Após subir a rampa do Palácio do Planalto e abraçar o homem que a projetou, Dilma afirmou que, mesmo não ocupando cargos políticos, o ex-presidente continuará contribuindo com o governo. "Lula estará conosco. Sei que a distância de um cargo nada significa para um homem de tamanha grandeza", afirmou, após receber a faixa. "A tarefa de suceder Lula é desafiadora. Saberei honrá-la e irei avançar."
"Estou feliz como raras vezes estive na vida, com a oportunidade que a história me deu de ser a primeira mulher na história a governar o Brasil. Mas estou mais feliz pela honra de seu apoio, de ter o privilégio de sua convivência e ter apreendido com sua imensa sabedoria", disse Dilma, referindo-se a Lula.
O segundo discurso da presidente durou menos de 13 minutos e teve um tom mais informal do que o primeiro pronunciamento.
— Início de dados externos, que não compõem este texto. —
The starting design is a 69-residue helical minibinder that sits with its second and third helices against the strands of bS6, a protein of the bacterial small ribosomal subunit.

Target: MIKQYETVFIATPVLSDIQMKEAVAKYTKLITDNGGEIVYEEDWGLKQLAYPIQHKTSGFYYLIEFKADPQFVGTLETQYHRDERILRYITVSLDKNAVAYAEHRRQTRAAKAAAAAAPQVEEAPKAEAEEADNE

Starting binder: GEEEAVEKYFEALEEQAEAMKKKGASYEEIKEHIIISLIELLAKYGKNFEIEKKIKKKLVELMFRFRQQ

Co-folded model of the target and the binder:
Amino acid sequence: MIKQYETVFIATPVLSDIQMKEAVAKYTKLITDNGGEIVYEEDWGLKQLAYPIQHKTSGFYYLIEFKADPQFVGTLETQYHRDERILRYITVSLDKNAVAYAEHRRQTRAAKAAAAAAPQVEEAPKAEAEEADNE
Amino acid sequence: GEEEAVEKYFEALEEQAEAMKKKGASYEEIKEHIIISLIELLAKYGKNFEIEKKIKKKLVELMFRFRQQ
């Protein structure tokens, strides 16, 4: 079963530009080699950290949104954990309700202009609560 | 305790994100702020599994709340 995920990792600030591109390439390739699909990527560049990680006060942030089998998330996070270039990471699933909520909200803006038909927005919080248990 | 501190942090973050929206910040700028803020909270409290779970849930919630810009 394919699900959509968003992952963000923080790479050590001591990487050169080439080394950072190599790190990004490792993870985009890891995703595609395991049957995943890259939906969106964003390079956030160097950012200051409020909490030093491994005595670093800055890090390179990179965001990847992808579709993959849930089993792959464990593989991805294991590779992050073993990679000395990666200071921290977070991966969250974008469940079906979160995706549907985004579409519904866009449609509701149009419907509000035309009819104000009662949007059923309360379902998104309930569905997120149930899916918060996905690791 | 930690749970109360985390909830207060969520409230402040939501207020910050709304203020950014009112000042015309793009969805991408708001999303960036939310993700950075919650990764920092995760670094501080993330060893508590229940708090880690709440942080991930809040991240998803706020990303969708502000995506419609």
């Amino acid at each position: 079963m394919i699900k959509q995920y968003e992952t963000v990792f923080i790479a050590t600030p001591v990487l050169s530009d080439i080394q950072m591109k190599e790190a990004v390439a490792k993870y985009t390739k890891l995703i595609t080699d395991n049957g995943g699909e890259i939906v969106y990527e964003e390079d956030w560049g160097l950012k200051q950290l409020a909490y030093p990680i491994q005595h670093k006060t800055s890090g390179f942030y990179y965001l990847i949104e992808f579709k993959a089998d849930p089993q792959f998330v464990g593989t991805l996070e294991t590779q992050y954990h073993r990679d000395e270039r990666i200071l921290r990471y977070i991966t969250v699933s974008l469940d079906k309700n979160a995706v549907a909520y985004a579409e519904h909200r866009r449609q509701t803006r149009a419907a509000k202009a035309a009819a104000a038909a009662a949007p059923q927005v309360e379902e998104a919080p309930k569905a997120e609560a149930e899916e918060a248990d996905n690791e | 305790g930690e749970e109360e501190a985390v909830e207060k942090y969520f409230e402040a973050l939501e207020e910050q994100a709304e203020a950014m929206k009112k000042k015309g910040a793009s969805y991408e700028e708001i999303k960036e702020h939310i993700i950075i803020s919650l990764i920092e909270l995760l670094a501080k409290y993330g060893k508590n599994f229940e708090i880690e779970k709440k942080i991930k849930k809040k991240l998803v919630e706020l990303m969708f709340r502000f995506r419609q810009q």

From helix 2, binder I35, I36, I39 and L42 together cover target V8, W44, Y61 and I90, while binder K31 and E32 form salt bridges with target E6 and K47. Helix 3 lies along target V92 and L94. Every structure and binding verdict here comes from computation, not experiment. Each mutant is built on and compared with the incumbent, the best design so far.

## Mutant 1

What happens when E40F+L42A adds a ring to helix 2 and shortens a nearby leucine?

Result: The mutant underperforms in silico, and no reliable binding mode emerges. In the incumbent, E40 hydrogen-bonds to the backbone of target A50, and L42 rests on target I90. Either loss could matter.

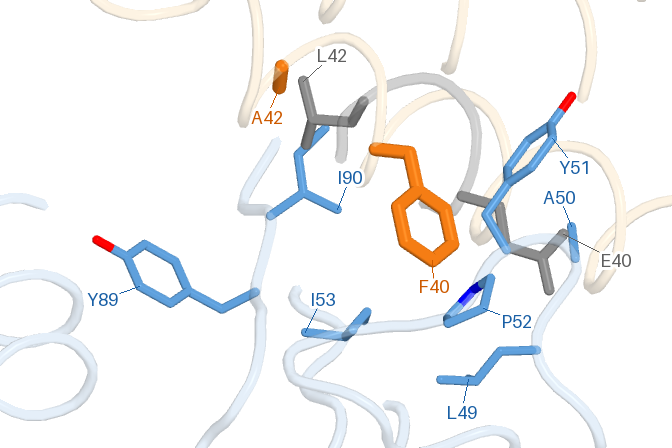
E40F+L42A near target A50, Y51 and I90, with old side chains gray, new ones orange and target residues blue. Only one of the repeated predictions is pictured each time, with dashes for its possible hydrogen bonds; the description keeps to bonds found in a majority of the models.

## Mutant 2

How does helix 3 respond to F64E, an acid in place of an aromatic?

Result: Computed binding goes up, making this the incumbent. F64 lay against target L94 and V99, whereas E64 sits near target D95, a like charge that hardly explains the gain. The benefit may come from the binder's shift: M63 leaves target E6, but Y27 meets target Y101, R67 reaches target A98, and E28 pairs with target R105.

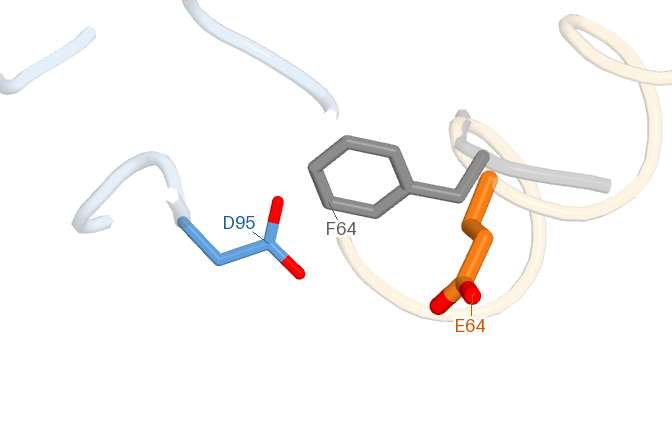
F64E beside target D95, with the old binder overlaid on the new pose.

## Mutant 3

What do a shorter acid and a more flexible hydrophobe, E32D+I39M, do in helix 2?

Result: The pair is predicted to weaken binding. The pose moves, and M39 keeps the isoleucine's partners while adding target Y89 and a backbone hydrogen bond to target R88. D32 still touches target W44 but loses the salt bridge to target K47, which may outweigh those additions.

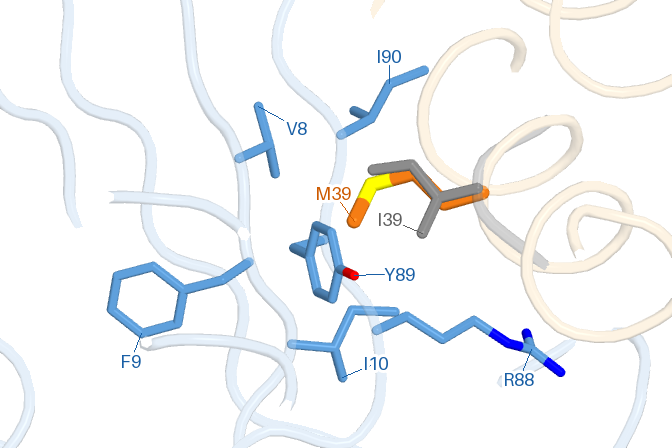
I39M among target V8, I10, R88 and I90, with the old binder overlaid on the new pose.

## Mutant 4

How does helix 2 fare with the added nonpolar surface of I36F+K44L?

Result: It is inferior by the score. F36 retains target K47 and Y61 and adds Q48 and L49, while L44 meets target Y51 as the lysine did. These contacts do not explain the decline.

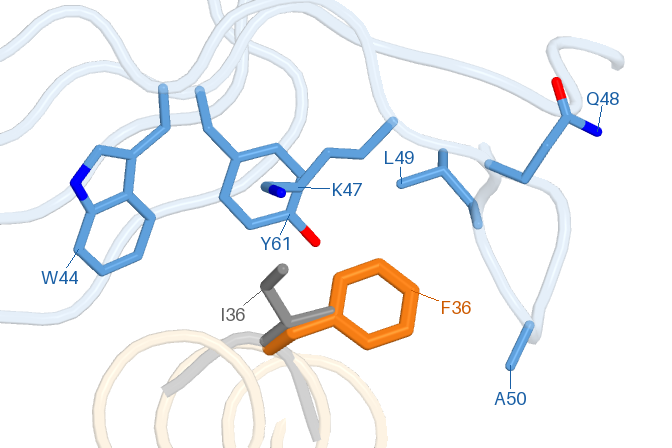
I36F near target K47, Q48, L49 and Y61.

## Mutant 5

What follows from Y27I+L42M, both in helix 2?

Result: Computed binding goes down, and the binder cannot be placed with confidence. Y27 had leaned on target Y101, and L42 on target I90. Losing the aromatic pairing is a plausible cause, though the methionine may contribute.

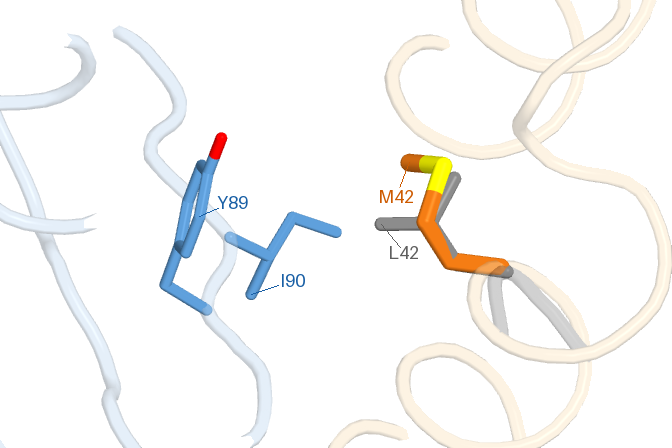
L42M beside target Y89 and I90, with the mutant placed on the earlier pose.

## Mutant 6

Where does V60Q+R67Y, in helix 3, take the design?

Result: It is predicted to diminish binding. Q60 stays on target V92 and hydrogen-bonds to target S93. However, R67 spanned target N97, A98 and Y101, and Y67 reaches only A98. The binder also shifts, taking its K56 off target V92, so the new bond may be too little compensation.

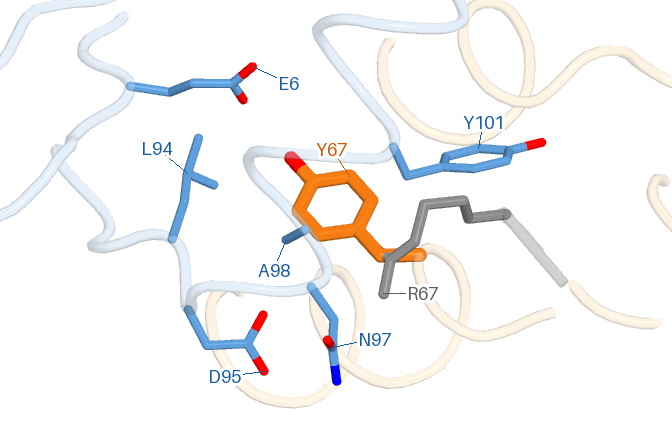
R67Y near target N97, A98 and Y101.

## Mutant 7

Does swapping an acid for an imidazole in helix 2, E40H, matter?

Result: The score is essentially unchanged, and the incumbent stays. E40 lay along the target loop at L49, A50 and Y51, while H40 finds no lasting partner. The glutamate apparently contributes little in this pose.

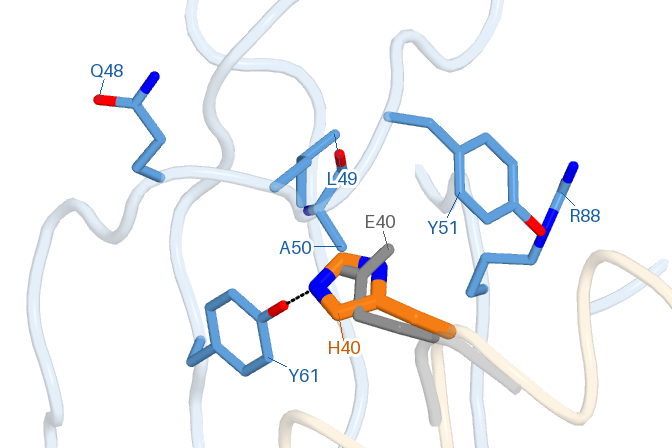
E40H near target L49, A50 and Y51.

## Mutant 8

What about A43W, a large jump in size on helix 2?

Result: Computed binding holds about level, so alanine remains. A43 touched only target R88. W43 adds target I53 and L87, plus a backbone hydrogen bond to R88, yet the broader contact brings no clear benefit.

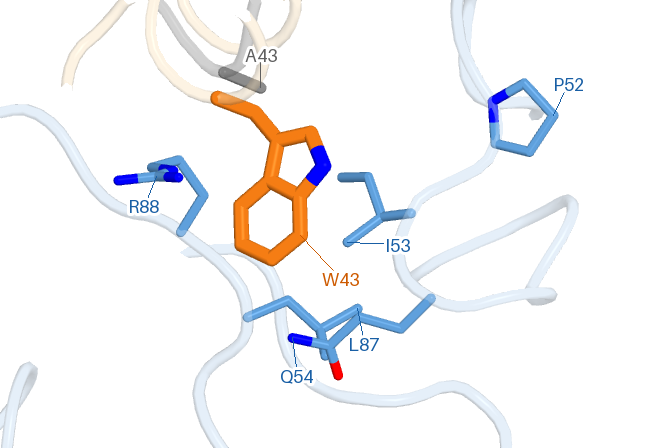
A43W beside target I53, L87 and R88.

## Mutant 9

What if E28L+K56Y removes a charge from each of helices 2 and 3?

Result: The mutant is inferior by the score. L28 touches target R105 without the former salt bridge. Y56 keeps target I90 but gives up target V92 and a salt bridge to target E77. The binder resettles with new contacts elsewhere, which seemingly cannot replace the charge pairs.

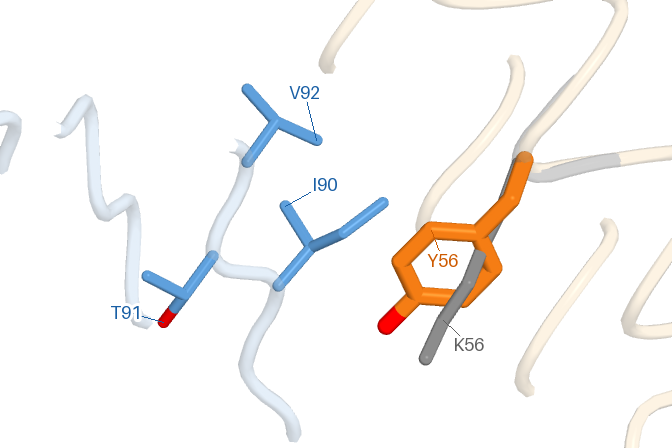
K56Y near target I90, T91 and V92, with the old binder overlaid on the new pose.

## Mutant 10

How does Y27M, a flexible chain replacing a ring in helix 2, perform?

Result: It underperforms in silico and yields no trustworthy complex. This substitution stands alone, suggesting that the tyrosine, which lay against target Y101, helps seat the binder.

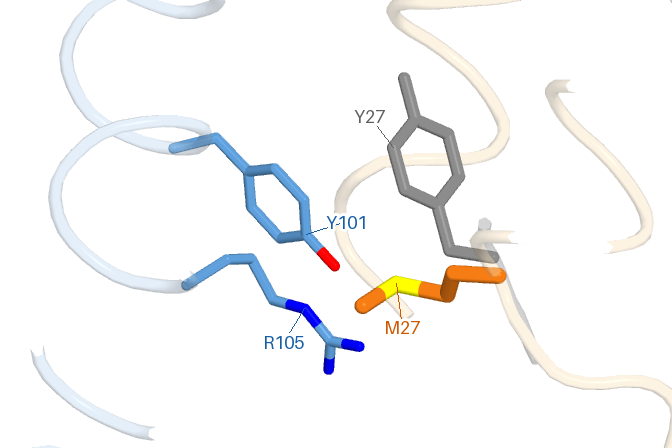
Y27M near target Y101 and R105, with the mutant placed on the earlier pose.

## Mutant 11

O tom utilizado lembrou o do texto lido por ela após sua vitória nas eleições de outubro. O vice de Lula, José Alencar, internado em São Paulo, foi lembrado como "incansável lutador" e "companheiro".
Dilma, que teve dificuldades com setores religiosos durante a campanha, citou Deus em seus discursos: "Que Deus abençoe o Brasil e o povo brasileiro. Que todos nós juntos possamos construir um mundo de paz. Eu darei todo meu empenho para fazer com que as transformações dos últimos oito anos continuem, prossigam e se expandam", afirmou.
Coro, só para Lula
Momentos antes de passar a faixa presidencial a Dilma, Lula chegou ao saguão do Palácio do Planalto risonho. Cumprimentou ministros com tom debochado: "Juízo, meninos", repetiu. A mulher dele, Marisa Letícia, chorou ao abraçar amigas. Por pelo menos um minuto, os convidados entoaram o nome do agora ex-presidente. A nova ocupante do cargo não teve o nome gritado dentro do palácio nenhuma vez.
Entre os convidados, estavam os ex-ministros-chefes da Casa Civil, Erenice Guerra e José Dirceu – ambos excluídos do governo anterior em escândalos de corrupção. Erenice é suspeita de tráfico de influência e nepotismo, enquanto Dirceu deixou o cargo ao ser indicado como articulador do mensalão. Os dois bateram palmas para Lula, que não chegou a cumprimentá-los ao sair do Palácio do Planalto.
Dilma e Lula se despediram no meio da pista que separa a rampa da Praça dos Três Poderes, onde milhares de pessoas assistiam à cerimônia. O ex-presidente passou cerca de cinco minutos cumprimentando populares, antes de se dirigir à Base Aérea de Brasília para retornar a São Paulo. Dilma subiu a rampa novamente ao lado de Temer. Já não havia coro por Lula nem quem a recebesse na entrada do Palácio.